A British judge in January 2021 had ruled that Assange should not be extradited to the US because he was likely to commit suicide in near total isolation.

Stella Assange called Tuesday’s decision “an attack on Julian’s life”.

Assange supporters gathered outside the court, chanting, “There’s only one decision – no extradition,” and “Free, Free Julian Assange.”

The 17 charges of espionage from a district court in the US state of Virginia stem from Assange’s publication in 2010 of hundreds of thousands of pages of classified US military documents on WikiLeaks.

US prosecutors say Assange actively sought whistle-blowers in US intelligence agencies and conspired with one – US intelligence analyst Chelsea Manning – to hack the Pentagon’s servers to retrieve those documents.

The files revealed evidence of what many consider to be war crimes committed by US forces in Iraq and Afghanistan. They include video of a 2007 Apache helicopter attack in Baghdad that killed 11 people, including two Reuters journalists.

“This is a signal to all of you that if you expose the interests that are driving war they will come after you, they will put you in prison and they will try to kill you,” Stella Assange told the media gathered outside the court.

Julian Assange has argued that he acted as a publisher of information that was in the public interest. The US indictment sees him as a spy – but that, say free speech experts, is a misuse of the 1917 US Espionage Act.
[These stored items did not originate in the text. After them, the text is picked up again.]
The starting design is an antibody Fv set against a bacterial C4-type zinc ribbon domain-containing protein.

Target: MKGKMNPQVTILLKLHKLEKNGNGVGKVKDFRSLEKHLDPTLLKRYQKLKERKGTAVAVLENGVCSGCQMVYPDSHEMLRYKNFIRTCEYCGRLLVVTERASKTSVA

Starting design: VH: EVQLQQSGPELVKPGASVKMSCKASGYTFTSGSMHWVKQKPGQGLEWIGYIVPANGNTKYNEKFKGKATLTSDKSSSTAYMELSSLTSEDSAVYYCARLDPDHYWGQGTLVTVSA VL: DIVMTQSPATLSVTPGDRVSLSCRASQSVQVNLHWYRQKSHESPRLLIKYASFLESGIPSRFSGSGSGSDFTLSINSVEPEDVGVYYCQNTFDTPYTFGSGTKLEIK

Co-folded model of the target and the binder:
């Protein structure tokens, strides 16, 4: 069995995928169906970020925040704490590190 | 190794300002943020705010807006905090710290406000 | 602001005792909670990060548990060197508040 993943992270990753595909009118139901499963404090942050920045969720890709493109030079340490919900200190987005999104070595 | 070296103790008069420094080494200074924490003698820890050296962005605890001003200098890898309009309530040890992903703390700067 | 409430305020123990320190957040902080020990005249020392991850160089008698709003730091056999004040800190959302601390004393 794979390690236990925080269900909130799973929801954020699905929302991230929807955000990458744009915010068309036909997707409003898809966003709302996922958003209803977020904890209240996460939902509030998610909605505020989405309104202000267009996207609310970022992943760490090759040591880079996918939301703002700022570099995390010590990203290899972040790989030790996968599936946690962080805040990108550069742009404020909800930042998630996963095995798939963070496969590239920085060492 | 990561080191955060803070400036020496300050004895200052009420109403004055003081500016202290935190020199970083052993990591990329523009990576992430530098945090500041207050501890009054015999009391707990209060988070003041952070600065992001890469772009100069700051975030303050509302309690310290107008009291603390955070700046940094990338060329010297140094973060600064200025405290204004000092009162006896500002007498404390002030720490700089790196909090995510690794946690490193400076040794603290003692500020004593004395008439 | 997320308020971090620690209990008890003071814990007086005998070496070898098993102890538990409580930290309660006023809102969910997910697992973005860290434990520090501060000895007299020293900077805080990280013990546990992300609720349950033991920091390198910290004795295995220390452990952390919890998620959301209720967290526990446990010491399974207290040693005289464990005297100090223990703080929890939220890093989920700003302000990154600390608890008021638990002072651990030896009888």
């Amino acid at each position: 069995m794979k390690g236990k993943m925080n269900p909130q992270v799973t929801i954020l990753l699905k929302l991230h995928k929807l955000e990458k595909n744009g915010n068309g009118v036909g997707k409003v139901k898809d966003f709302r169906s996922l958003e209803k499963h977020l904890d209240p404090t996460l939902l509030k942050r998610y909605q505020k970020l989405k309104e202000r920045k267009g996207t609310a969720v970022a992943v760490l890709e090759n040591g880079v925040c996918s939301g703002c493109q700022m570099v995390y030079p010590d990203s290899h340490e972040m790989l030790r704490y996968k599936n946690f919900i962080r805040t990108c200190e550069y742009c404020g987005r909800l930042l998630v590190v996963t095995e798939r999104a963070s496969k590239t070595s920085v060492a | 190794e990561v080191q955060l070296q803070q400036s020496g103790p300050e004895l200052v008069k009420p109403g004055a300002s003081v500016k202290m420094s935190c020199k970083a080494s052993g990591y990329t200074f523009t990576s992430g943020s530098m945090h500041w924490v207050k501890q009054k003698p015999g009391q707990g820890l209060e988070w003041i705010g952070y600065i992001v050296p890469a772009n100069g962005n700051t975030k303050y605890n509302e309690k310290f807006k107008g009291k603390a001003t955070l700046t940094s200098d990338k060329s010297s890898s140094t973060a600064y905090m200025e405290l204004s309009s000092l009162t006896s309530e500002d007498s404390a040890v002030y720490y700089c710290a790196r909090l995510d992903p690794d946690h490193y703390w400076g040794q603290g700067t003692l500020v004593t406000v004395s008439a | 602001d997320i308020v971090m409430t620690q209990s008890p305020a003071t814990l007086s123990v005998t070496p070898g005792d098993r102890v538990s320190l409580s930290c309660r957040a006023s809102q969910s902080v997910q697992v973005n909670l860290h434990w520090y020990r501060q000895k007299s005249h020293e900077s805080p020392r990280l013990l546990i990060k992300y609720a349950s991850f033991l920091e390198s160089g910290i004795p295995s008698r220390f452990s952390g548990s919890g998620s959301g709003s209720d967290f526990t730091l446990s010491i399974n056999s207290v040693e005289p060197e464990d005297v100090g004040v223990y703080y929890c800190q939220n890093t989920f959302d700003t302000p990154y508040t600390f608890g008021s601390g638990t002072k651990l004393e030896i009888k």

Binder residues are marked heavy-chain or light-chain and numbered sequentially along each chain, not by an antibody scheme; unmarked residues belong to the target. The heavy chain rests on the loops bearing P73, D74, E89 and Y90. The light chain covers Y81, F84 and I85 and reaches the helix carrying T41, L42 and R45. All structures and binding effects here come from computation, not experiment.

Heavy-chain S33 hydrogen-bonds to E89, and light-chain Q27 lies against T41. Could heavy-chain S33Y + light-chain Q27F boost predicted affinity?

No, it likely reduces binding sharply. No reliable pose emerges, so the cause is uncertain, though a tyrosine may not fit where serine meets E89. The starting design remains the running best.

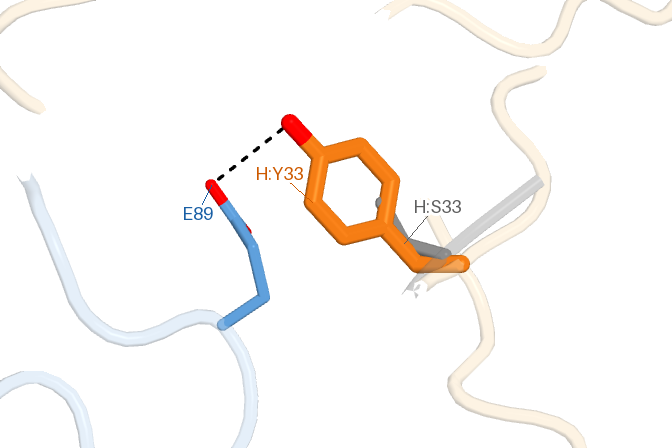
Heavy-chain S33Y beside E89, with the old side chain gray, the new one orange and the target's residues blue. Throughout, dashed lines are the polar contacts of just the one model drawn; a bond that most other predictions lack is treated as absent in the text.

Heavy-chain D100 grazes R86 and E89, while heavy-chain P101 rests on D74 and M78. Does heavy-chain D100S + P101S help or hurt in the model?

“The UK High Court’s ruling presents the US government with another opportunity to do what it should have done long ago – drop the Espionage Act charges,” said free speech expert Jameel Jaffer, an international law professor at Columbia University, in a statement shared with Al Jazeera.
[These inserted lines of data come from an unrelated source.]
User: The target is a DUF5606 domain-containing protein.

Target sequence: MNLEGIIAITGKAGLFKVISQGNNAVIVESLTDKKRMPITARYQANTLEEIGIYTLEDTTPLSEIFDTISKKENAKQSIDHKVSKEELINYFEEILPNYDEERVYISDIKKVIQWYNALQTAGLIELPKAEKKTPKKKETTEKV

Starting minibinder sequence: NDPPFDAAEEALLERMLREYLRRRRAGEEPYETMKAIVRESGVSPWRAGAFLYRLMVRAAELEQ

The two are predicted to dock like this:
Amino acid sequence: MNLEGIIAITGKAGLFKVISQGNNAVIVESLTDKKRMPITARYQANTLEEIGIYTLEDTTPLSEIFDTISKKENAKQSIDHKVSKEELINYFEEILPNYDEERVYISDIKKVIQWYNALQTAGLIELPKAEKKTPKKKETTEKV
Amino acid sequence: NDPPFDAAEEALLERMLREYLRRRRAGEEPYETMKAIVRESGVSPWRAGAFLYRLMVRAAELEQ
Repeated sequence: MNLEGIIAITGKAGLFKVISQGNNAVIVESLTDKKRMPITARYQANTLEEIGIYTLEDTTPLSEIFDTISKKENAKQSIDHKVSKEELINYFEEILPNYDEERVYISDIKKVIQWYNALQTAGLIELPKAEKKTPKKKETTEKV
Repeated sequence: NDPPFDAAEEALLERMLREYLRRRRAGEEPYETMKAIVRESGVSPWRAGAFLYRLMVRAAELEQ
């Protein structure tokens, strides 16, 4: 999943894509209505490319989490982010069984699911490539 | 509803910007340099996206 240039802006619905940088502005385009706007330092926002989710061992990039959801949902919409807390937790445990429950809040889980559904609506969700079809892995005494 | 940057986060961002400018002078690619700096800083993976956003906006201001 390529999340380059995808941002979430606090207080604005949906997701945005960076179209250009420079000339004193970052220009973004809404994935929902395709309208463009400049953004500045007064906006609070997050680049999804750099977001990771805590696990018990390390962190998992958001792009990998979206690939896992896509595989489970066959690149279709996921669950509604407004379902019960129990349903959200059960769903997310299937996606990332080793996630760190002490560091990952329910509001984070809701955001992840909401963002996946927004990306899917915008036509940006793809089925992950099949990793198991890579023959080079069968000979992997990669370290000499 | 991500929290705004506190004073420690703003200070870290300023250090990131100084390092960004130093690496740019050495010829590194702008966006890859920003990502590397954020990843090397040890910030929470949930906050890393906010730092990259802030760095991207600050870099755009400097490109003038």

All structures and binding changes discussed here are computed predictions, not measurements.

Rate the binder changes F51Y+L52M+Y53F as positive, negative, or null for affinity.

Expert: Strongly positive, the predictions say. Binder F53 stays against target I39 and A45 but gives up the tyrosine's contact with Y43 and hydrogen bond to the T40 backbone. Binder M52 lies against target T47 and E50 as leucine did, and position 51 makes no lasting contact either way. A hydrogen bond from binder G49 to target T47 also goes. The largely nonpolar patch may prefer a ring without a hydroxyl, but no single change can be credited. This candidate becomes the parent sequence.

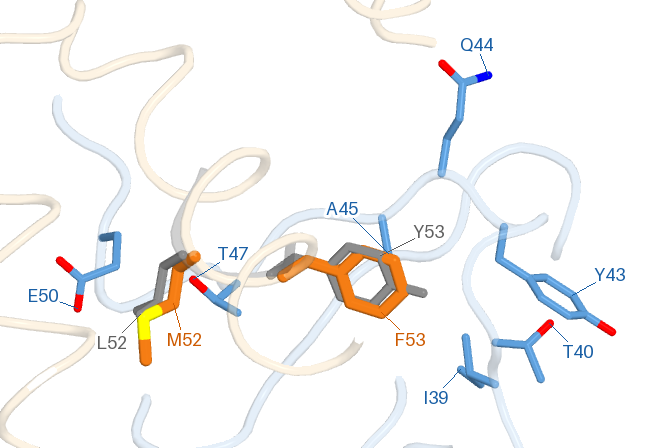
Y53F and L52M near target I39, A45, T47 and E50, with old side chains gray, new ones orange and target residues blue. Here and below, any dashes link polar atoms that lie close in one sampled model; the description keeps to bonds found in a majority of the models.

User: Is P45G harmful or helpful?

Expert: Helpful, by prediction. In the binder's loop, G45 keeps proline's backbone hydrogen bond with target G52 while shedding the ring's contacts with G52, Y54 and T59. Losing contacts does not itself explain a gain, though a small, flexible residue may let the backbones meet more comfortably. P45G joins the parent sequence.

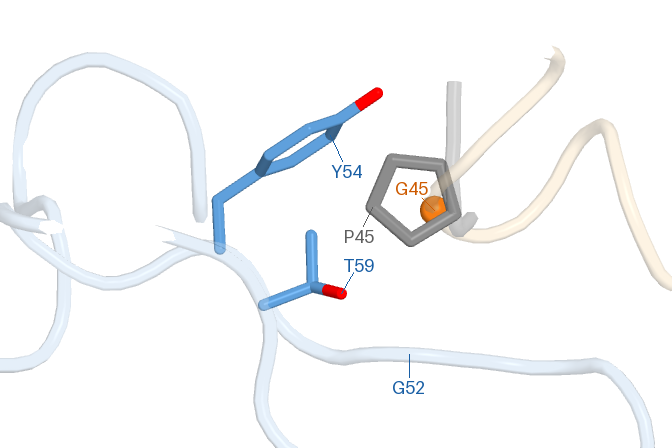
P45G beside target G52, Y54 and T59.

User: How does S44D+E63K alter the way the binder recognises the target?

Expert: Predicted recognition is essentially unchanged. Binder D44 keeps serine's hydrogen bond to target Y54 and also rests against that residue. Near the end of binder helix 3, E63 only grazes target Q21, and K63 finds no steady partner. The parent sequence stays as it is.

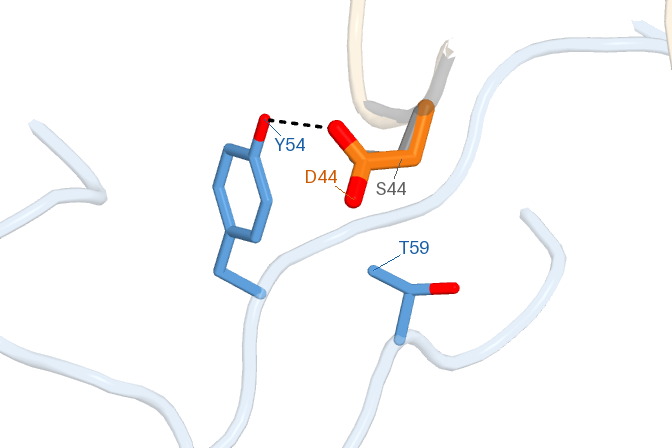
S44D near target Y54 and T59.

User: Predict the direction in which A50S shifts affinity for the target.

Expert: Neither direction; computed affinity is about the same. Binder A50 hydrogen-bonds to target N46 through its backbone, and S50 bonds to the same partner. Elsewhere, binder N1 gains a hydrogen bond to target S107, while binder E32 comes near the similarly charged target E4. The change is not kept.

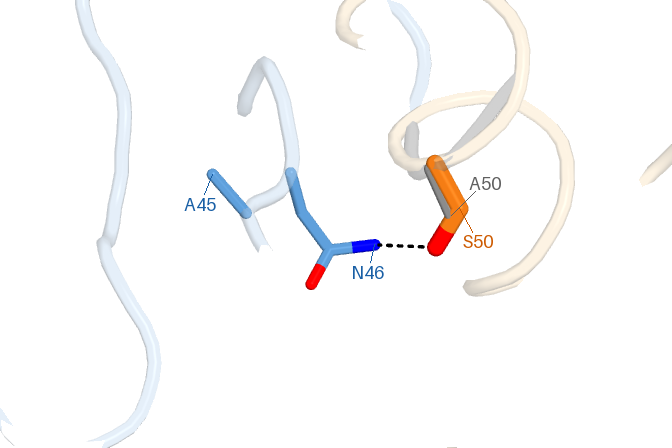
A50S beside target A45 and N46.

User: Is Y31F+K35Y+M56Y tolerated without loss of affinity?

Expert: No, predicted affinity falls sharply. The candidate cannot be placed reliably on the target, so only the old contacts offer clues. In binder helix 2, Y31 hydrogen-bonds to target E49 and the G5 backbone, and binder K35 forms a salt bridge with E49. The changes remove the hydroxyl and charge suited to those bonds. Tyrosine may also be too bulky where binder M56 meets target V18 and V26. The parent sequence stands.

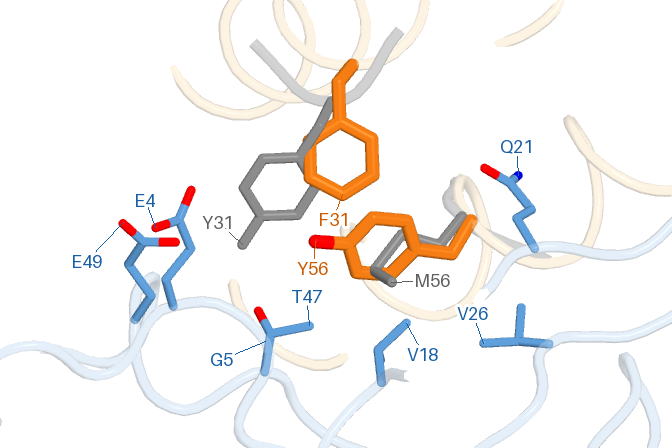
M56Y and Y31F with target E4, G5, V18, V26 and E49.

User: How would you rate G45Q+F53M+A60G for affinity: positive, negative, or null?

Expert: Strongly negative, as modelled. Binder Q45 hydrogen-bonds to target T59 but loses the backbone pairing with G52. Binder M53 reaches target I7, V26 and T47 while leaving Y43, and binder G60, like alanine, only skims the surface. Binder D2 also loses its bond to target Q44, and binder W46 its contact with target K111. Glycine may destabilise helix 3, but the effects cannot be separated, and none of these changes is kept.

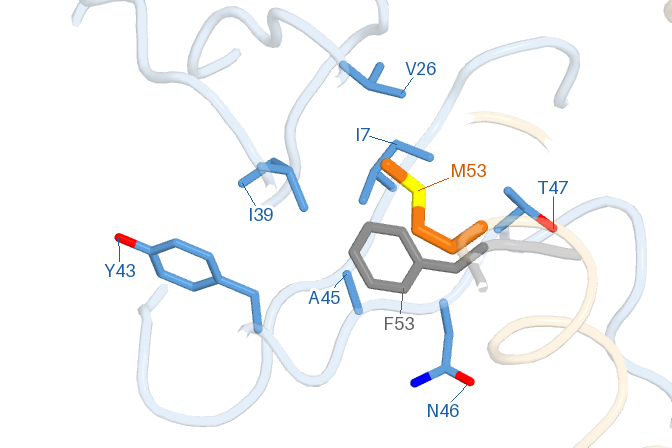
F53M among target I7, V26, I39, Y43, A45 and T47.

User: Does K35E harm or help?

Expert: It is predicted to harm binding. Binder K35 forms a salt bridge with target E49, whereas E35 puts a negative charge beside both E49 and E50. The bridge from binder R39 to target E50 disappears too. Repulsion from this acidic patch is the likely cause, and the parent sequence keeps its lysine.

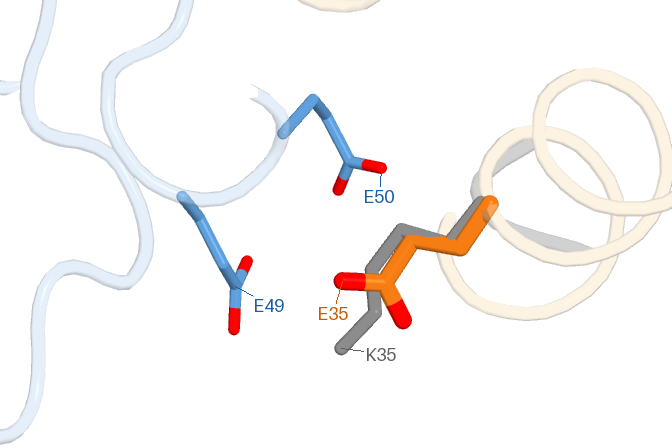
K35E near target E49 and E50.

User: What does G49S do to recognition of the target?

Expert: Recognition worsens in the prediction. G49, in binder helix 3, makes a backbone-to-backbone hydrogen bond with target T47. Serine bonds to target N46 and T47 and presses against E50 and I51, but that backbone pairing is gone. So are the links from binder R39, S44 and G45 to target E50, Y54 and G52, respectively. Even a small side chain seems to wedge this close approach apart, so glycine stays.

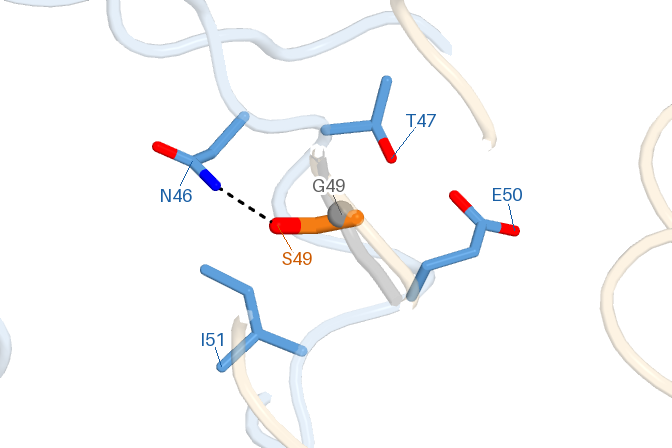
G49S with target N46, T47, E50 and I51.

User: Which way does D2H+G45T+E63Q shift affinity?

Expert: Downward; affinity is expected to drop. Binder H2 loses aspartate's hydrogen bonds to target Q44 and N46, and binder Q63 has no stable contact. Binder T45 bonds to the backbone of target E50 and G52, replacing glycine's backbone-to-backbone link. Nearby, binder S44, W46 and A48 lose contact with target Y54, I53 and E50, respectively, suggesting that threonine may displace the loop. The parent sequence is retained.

“Prosecuting Assange for the publication of classified information would have profound implications for press freedom, because publishing classified information is what journalists and news organisations often need to do in order to expose wrongdoing by government,” said Jaffer, who has been deputy director of the American Civil Liberties Union, and now directs Columbia University’s Knight First Amendment Institute.

In previous testimony on Assange’s case, Jaffer has been critical of how the Espionage Act has been applied by US courts since it came into being during World War I, calling its provisions “extremely broad”, and saying they criminalise activities that might not have been intended to harm the US.

“The act exposes leakers to severe penalties without regard to whether they acted with the intent to harm the security of the United States,” Jaffer said after Assange was indicted. “The act is indifferent to … whether the harms caused by disclosure were outweighed by the value of the information to the public.”